Almost unanimously. Fred had the highlights and no one laid a glove on Huck, so what gives? It may be that the negative press lately for Huck is starting to penetrate and translating into Mitt looking more substantive by comparison. Plus, he laid off the quips, which neutralized his natural advantage at these things; combine that with the fact that people were looking more closely at his answers in light of his new status — especially the one about health care, which sounded suspiciously universal-friendly — and you may have a sense of why the word “Huckabomb” is uttered here.

Geraghty calls it the worst debate ever. Let the focus group’s opinion of the moderator be your guide as to why.

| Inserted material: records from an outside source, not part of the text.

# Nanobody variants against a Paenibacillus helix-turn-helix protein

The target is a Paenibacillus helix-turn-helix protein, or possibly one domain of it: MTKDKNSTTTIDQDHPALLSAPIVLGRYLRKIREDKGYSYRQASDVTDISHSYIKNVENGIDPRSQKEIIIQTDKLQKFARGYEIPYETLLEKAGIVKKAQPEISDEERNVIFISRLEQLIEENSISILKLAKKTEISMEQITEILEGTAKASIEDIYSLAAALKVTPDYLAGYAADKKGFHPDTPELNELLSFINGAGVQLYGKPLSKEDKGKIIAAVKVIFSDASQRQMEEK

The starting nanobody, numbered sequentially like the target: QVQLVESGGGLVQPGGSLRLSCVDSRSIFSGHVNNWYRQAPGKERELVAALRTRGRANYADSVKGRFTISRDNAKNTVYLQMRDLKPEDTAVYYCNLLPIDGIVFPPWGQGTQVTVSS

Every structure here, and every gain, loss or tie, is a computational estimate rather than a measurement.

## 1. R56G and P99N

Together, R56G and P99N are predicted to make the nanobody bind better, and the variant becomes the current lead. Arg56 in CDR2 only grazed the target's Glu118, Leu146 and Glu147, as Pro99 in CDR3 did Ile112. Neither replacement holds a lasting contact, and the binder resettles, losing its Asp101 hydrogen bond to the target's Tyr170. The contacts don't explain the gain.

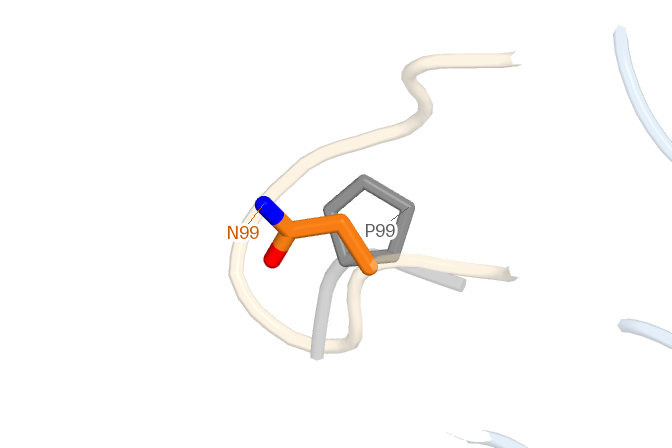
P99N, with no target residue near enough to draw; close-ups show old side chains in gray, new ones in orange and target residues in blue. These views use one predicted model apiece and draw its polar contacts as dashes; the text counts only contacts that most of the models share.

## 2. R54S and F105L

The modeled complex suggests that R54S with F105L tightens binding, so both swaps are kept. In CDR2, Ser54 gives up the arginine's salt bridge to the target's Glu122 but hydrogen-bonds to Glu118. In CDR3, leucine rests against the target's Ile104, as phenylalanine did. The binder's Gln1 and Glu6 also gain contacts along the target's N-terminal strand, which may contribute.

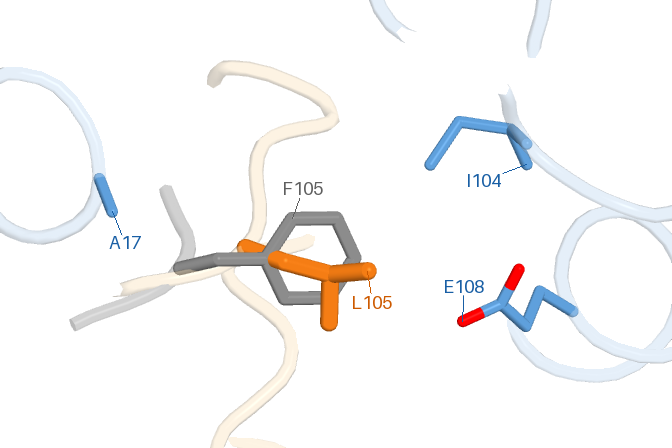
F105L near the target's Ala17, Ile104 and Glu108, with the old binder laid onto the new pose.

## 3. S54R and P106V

Update (Bryan): I have to agree with Geraghty, this was the worst debate yet. Fred scored points with me and a whole lot of others by refusing to stick with its format. If he treats Washington’s playas with similar disdain he will achieve greatness as president.

I think overall Romney won this one, though, by taking what the debate format gave him. He didn’t have to go on the attack against Huckabee, and just delivered crisp answer after crisp answer to every issue. It helped him that Rudy and McCain all but failed to show up and Huckabee left his trademark sense of humor at home, but Romney could still have fumbled somewhere. He didn’t. This debate played up finesse, unflappability and issue command by the bullet point, which are Romney’s strengths. If you want a national CEO, Romney’s your candidate. This debate should help him.

Huckabee may start to slide after this one. Imho he came across less like a candidate and more like a second-rate preacher at invitation time. Too emotional. Too personal. A little too, I don’t know, treacly I guess. His tone just didn’t work for me. I want a national CEO with some of the slaptastic irascibility of Fred. A president who “feels my pain?” Do Not Want.